L’école qu’il a fondée a été autorisée par un arrêt du Conseil souverain du 9 mai 1765. La première pierre fut posée le 4 janvier 1766 par le Gouverneur général d’Ennery et le Président Peynier. Elle s’appela « Collège Saint-Victor » du prénom du chef de la colonie et le principal a été M. Barberet et MM. Le Jeune et Prévoteau étaient chargés de la conduite des élèves.
En 1777, le Collège lut confié aux frères des écoles chrétiennes. Deux de ces religieux, les frères Aquilien (Léger Barboché) et Piat de Jésus, (Philibert Leroy) ont été alors envoyés à la Martinique par le Ministre. D’autres les suivirent et l’école se releva. Une subvention annuelle de 6.000 livres devait lui être servie par la caisse des affranchissements. De son côté aussi, la Guadeloupe devait contribuer aux dépenses de l’école et verser la somme de 5.000 livres par an à prendre sur les droits de cabaret[4].
« Le seul Établissement utile pour la colonie depuis sa fondation a été fait aux dépens et par les soins d’un religieux capucin qui ne possède rien et qui, même par son institution, ne peut rien avoir en propre[5] ».
Le Père Charles-François fut plus généreux encore : pour assurer le fonctionnement du Collège il lui fit don de deux habitations situées aux Anses-d’Arlet[5].
Rien ne rappelle à Fort-de-France son nom qui pourrait être donné à la ruelle qui est entre la Gendarmerie et le Presbytère, sur le terrain même où il a si longtemps vécu et travaillé pour la Martinique et notamment pour l’Enseignement.
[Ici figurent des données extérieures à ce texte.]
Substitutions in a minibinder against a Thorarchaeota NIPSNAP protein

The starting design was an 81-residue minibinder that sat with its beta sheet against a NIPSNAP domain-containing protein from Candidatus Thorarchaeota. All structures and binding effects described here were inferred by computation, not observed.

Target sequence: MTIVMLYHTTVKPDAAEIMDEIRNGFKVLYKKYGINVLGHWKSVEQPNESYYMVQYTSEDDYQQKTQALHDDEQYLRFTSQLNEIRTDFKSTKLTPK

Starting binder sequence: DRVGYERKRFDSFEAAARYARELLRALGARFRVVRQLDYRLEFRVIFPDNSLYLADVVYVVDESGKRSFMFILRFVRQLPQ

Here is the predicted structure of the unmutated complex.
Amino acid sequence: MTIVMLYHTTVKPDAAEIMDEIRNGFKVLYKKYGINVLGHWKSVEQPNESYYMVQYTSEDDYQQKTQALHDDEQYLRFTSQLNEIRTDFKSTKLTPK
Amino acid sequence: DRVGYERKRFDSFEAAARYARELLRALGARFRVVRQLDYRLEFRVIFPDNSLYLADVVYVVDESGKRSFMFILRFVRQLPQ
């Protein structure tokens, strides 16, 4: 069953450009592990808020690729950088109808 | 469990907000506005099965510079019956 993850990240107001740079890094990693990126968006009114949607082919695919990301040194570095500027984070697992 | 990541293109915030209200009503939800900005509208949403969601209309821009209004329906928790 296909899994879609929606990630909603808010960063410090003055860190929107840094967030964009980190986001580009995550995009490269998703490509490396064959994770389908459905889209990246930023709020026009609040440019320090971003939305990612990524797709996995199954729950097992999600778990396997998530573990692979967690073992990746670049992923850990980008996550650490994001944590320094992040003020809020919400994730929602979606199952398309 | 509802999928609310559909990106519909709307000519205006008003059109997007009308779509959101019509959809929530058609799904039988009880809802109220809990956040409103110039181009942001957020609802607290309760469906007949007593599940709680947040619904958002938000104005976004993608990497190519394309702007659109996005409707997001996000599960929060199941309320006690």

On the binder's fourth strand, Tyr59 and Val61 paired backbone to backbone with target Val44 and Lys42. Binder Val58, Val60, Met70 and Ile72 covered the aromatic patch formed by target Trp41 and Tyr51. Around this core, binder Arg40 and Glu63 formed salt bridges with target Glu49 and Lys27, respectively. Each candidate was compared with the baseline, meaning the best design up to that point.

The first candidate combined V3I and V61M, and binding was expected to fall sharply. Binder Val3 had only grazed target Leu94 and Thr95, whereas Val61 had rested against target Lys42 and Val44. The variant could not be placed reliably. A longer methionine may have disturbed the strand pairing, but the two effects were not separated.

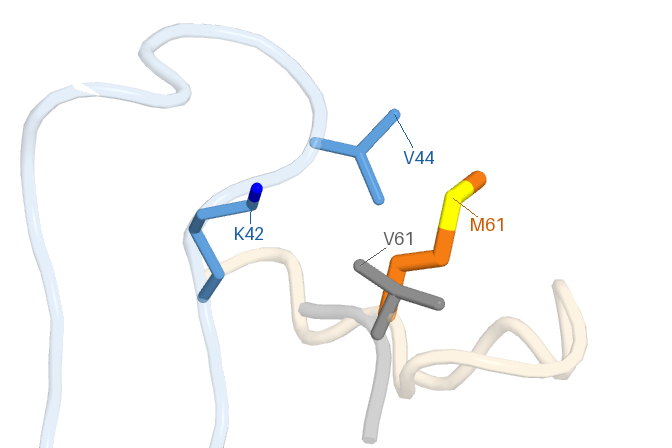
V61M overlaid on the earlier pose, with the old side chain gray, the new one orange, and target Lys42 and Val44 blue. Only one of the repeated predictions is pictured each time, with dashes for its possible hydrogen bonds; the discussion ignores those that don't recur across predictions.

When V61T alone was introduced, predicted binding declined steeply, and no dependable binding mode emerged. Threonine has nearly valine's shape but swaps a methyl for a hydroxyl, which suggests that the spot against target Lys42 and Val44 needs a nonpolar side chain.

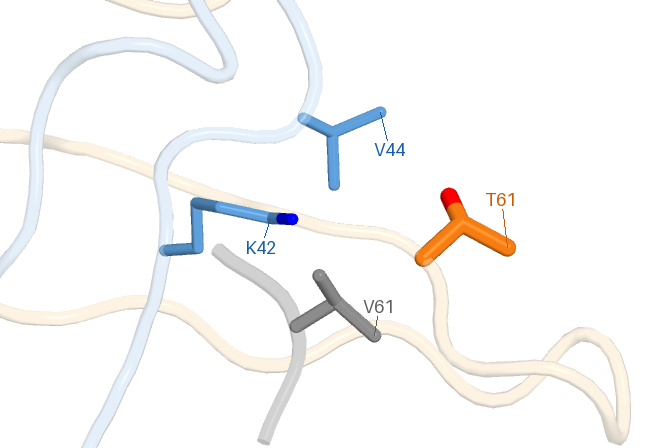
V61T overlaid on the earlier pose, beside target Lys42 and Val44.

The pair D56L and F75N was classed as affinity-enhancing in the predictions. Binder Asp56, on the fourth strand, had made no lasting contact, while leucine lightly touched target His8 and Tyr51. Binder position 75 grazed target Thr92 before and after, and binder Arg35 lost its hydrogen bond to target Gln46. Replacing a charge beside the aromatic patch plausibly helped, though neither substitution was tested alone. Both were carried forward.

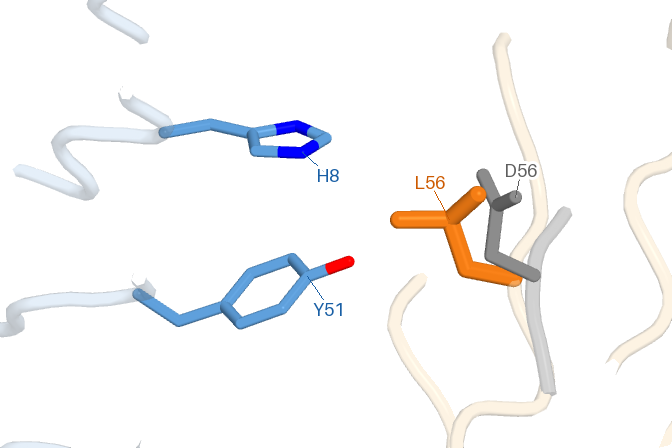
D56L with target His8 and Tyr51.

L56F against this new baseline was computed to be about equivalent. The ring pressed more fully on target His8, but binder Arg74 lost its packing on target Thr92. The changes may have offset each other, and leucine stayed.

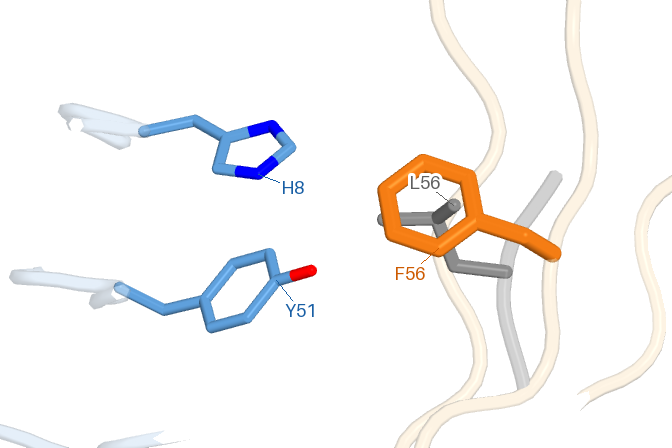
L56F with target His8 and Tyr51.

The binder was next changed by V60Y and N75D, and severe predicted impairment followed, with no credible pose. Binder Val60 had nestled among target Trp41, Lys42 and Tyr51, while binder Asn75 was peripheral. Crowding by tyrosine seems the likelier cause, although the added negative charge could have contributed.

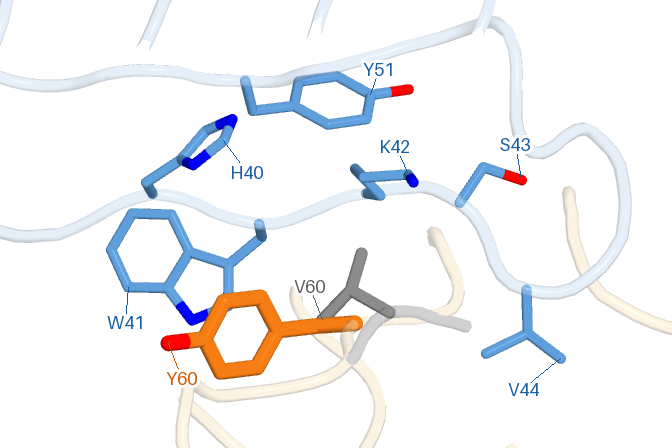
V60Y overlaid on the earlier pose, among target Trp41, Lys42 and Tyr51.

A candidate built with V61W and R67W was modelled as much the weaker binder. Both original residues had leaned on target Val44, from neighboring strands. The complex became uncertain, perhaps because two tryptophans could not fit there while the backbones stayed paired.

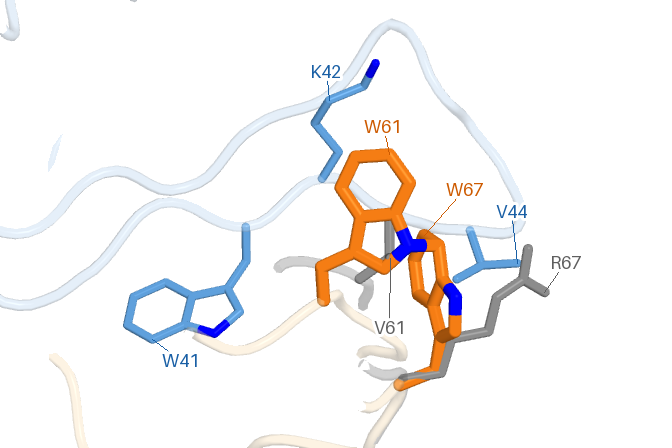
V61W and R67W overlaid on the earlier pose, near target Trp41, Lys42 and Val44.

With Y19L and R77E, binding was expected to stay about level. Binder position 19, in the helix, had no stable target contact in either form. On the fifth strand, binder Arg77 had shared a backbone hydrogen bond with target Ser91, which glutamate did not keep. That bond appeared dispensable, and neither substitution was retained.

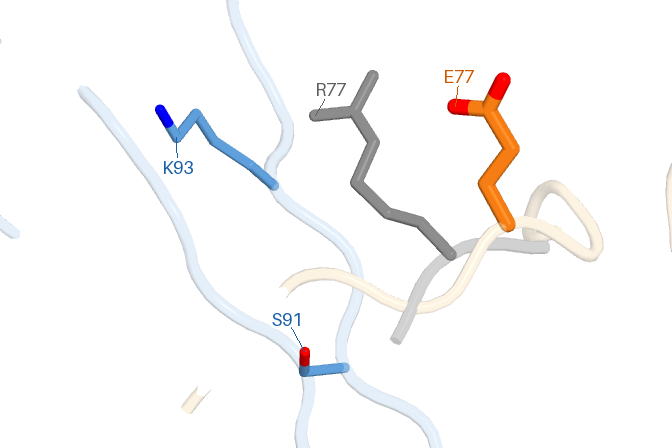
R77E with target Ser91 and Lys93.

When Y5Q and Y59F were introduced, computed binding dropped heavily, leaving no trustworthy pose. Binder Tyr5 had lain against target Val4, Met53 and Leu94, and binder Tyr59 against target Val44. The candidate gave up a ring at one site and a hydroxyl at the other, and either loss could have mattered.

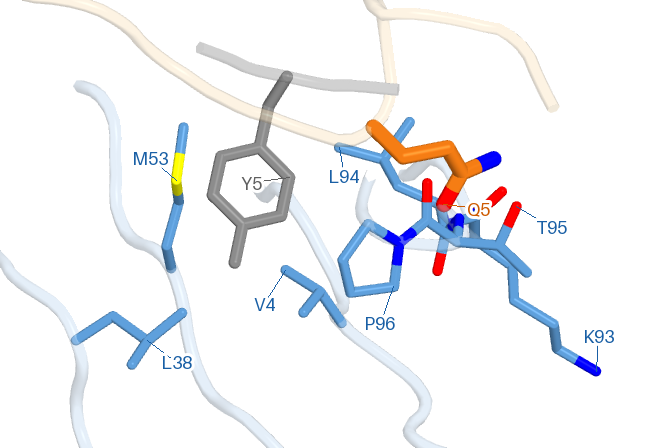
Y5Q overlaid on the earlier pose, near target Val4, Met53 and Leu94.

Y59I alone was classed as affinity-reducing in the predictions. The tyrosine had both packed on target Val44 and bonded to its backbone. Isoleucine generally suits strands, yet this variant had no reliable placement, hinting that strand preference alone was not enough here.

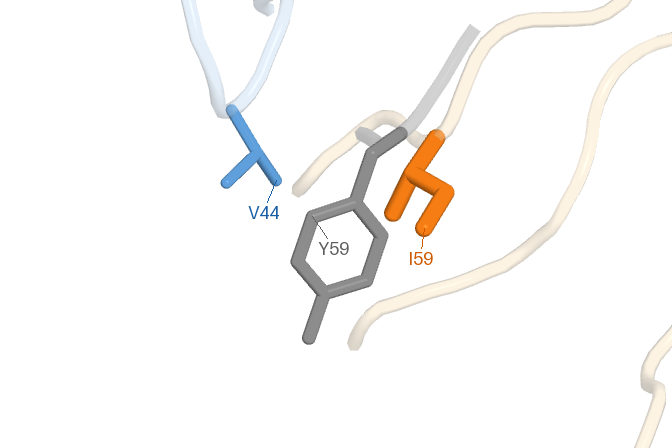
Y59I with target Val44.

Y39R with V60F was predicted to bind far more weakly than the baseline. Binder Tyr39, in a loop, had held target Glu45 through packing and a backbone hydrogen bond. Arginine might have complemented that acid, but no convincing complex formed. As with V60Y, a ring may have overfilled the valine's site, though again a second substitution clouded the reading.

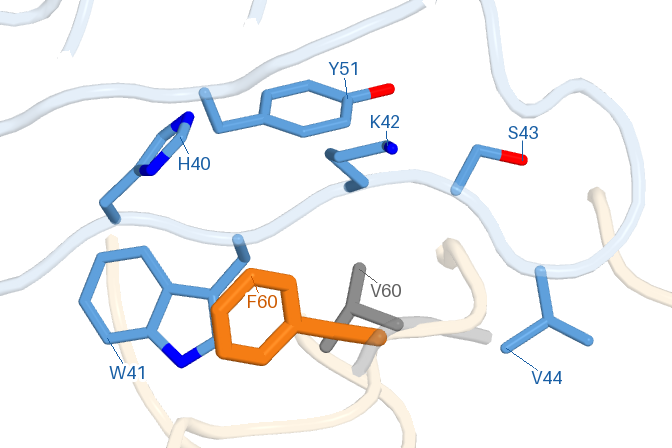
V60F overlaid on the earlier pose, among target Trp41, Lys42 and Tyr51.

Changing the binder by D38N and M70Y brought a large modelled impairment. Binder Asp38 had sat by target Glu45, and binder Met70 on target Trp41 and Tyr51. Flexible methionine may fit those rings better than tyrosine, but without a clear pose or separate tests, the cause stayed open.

Cette ruelle n’a pas de désignation.
Le collège a été fermé en 1793.
Mais où se trouvait exactement cet établissement dont il existe un plan détaillé de 1781[6] ?
Un auteur a pensé que ce serait à peu près à la place du Presbytère actuel[7]. Le fait, qu’il n’allègue pas, du reste, qu’en creusant le sol pour poser les fondations de la salle paroissiale, on aurait trouvé un pavé ancien qui serait peut-être un reste de l’établissement, n’est pas une preuve.
Mais des plans de 1783, de 1784 et de 1807, du 1er mai 1826 et du 1er décembre 1847 permettent de dire que le Collège a occupé le terrain borné en partie par les rues de la République et Perrinon y compris celui où est actuellement la Mairie[8].
Un de ces documents est péremptoire, c’est celui du 1er mai 1826, il a pour titre « Plan et élévation de l’ancien collège Saint-Victor, maintenant hospice de charité, au Fort Royal ». Comme la Mairie a remplacé l’hospice, c’est bien le terrain de la Mairie qui est l’emplacement du collège.
- ↑ Plan Grimaud de janvier 1909
- ↑ Arch. minis. Col. no 507.
- ↑ Archives ministère des colonies no 237.
- ↑ Dépêche ministérielle du maréchal de Castries du 3 juillet 1784. Code de la Martinique, tome 3, p. 589.
- ↑ a et b Annales du conseil souverain, tome 2, pages 240 et suivantes.
- ↑ Arch. min col. Atlas Antilles Vol. 1.
- ↑ Histoire de la paroisse de Fort-de-France, par le P. Janin.
- ↑ Arch. min. col. no 379, 380, 407, 486, 680, et 1130.